1524 - France in America
The parts of North America neglected by Spain were attractive on that account to her ancient enemy -- France. Although the Treaty of Tordesillas had given France no share of the New World, the French crown ignored the arrangement. Francis I underwrote Verrazzano's exploratory voyage (1524) and the more ambitious enterprises of Cartier and Roberval on the St. Lawrence (1534-1543). Even though war with Spain and the Holy Roman Empire impeded French expansion in the 1520s and 1530s, and the death of Henry II in 1559 led to civil and religious strife that nearly tore the country apart, France was the largest and most populous kingdom in western Europe and still a formidable adversary.
Expecting a French challenge in North America, Spain sent a large contingent (1559-1561) to secure a settlement site on the Gulf and an overland route thence to the coast of Georgia or South Carolina. In 1561, Angel de Villafane followed the Atlantic coast north past Cape Fear, looking for suitable sites and any foreigners making unauthorized use of them. Villafane dismissed the area as worthless. The next year, however, Jean Ribault, under the banner of France, built Charlesfort, probably on Port Royal Sound, South Carolina. Charlesfort lasted only a few months, but this French incursion and well-founded rumors about a second, to the south, caused King Philip II of Spain to send Pedro Menendez de Aviles to establish a settlement in Florida, and to expel any Frenchmen in the area.

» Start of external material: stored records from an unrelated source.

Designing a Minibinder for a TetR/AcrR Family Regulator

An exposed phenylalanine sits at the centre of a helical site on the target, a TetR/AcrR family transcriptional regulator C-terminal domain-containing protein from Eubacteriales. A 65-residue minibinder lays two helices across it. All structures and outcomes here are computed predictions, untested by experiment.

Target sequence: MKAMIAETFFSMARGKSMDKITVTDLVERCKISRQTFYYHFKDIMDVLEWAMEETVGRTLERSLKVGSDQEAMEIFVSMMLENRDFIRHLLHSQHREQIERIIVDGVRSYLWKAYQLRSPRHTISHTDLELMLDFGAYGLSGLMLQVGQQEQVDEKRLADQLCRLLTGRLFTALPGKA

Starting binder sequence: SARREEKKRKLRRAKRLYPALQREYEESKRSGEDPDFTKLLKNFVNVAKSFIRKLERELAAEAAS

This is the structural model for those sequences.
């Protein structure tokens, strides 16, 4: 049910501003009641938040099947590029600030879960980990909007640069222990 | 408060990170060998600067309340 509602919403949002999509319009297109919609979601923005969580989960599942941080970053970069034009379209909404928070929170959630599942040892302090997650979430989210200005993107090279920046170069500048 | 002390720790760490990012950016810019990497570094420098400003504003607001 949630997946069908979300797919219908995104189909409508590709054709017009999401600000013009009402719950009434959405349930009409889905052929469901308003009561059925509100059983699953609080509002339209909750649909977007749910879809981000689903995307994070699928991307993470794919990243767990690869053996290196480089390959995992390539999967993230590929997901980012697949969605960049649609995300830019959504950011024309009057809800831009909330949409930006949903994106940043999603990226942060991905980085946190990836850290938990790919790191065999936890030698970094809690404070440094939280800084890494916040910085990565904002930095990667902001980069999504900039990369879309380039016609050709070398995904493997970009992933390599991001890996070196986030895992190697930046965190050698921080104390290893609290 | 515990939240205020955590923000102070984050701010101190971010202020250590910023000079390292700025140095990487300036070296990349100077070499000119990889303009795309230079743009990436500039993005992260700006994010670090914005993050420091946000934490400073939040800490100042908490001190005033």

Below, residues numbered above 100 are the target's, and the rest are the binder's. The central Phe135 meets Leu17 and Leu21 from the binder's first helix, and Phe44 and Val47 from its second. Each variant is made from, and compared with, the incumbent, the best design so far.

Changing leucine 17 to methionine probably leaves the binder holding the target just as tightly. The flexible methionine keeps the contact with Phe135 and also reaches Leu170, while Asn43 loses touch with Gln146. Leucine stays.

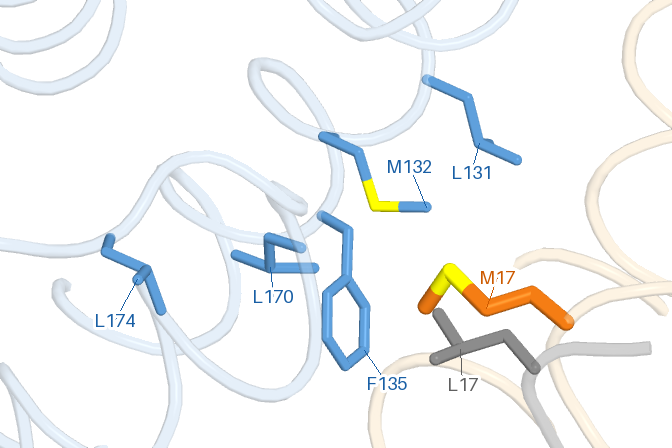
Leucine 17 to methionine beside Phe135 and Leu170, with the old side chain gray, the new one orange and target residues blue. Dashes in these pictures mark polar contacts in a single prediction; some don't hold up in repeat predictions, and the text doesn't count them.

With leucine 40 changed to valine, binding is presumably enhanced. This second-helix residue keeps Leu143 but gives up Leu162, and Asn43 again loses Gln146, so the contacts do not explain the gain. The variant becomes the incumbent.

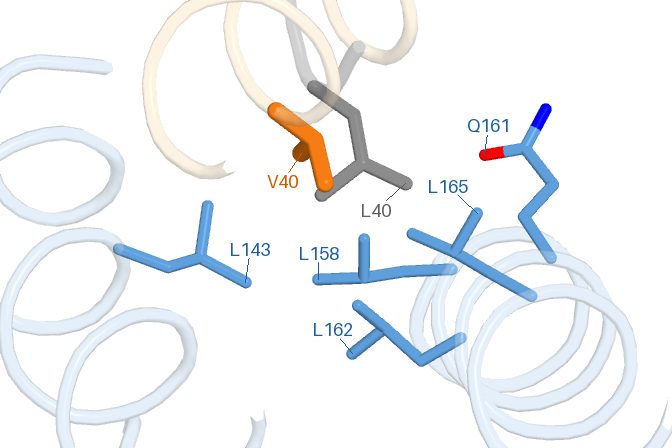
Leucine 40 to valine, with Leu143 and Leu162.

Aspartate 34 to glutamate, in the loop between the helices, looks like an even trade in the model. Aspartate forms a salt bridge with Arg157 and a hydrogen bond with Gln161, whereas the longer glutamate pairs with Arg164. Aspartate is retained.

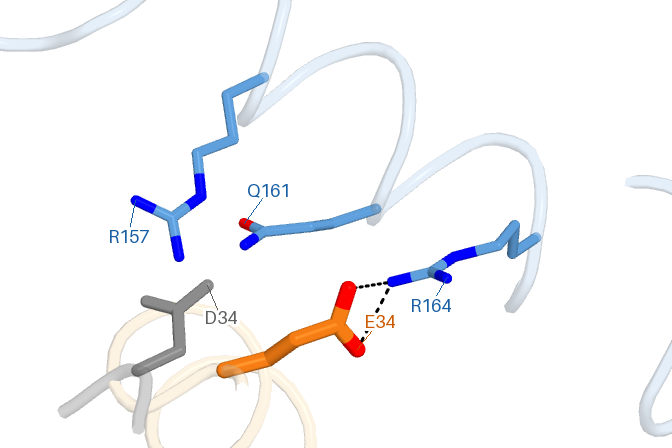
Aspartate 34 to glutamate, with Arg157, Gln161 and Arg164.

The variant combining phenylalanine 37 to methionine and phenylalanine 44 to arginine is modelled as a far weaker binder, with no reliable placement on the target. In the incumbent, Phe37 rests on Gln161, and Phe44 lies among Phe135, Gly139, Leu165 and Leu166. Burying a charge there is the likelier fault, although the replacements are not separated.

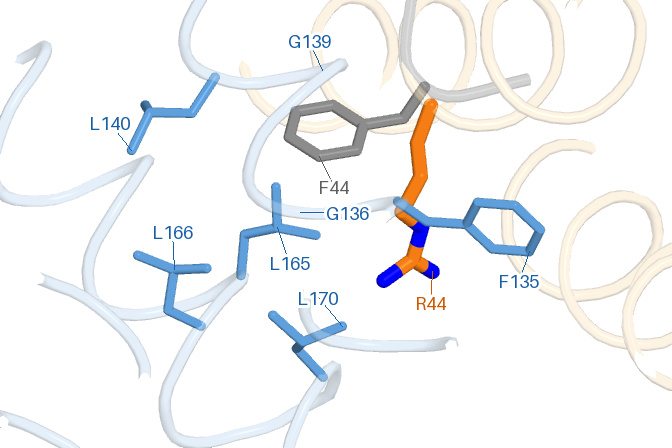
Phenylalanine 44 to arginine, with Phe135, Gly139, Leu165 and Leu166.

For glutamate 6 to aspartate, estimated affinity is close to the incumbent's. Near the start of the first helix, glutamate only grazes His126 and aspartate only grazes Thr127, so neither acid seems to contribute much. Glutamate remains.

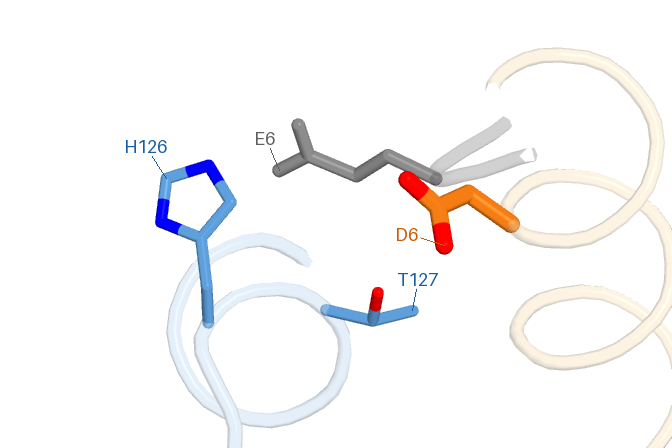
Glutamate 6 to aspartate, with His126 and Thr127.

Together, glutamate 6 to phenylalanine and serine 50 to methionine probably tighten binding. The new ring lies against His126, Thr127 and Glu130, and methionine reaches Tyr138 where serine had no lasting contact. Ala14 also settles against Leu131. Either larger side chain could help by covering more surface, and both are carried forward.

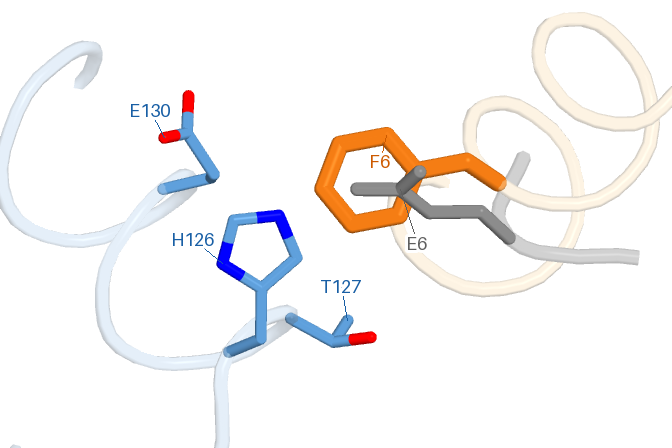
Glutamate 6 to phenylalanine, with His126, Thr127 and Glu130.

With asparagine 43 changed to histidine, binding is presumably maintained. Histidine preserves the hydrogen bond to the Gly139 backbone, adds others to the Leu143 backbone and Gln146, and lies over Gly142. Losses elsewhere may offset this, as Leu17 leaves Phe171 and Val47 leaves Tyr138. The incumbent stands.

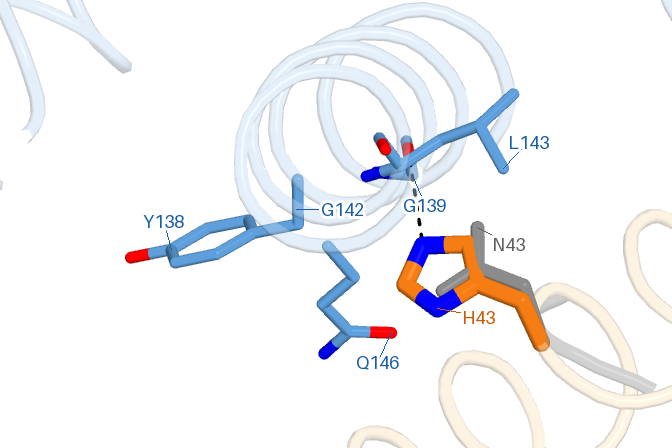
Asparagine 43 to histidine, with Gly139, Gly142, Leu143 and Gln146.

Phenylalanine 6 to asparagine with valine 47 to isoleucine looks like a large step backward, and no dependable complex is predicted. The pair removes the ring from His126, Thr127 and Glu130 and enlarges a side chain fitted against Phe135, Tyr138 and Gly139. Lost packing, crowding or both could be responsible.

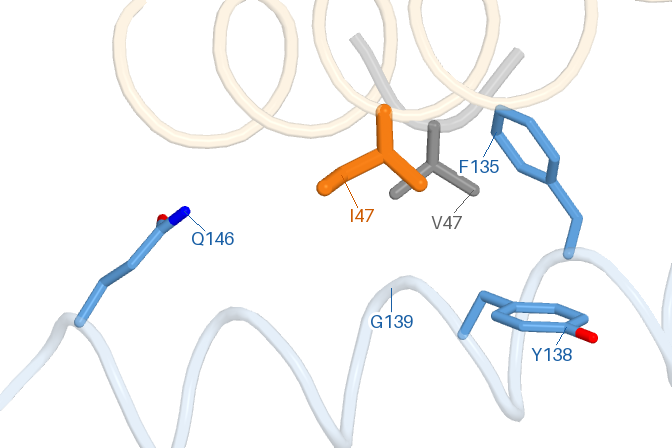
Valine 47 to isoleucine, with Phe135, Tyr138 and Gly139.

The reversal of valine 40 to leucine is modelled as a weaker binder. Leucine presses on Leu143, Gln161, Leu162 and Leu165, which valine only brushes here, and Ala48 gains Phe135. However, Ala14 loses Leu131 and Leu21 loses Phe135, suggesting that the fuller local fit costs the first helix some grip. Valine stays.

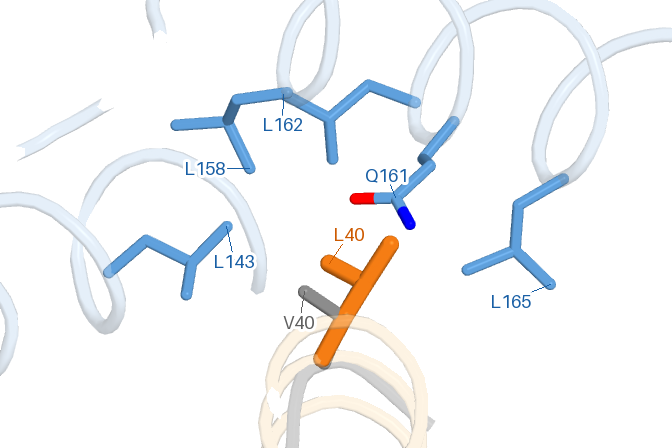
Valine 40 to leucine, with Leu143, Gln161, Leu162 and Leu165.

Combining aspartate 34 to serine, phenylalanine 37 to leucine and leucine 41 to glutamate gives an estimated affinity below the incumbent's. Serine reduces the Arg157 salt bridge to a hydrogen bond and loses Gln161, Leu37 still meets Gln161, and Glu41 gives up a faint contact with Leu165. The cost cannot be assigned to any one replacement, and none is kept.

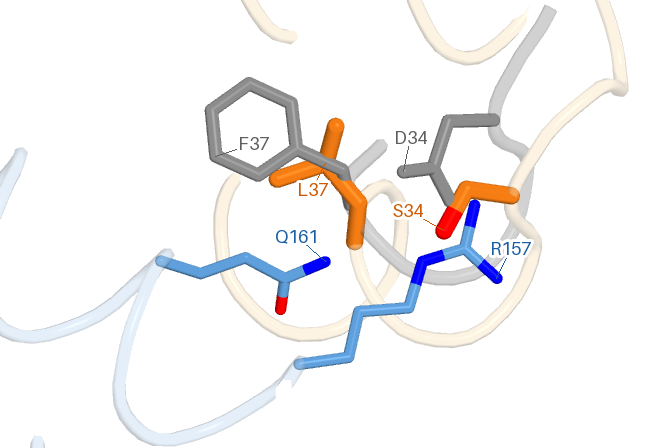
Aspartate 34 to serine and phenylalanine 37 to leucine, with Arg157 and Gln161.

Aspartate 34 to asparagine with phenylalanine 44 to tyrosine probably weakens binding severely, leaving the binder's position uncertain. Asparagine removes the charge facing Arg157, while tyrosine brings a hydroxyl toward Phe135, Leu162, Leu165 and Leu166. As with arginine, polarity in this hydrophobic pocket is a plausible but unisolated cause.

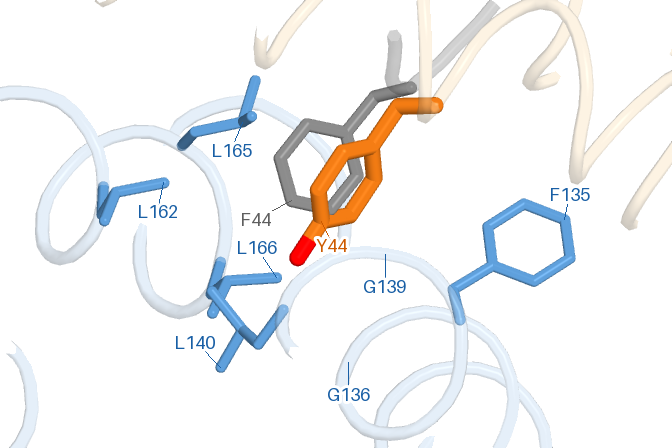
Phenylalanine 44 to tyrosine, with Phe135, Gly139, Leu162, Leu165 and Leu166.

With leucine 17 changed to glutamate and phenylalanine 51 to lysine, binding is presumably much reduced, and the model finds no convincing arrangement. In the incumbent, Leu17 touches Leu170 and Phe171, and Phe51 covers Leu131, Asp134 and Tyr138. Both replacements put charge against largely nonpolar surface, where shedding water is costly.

Menendez arrived in August 1565 and wasted no time laying out the first St. Augustine. In September and October he massacred the French Garrison of Fort Caroline, at the mouth of the St. Johns River. In due course he founded ten outposts in Florida, Georgia, and South Carolina (1565-1567); ordered exploration of the North Carolina and Virginia coasts (1570); and personally avenged (1572) the Jesuits' murder by Indians. Menendez, a strong supporter of colonization, was nearly alone in his enthusiasm for the region. His death in 1574 resulted in a decline of Spanish colonies in the area. Through Philip II continued to be interested until his death in 1598, the lack of an on-site manager with the enthusiasm and ability of Menendez made it easier for another country ignored at Tordesillas to reenter the struggle for empire in the New World.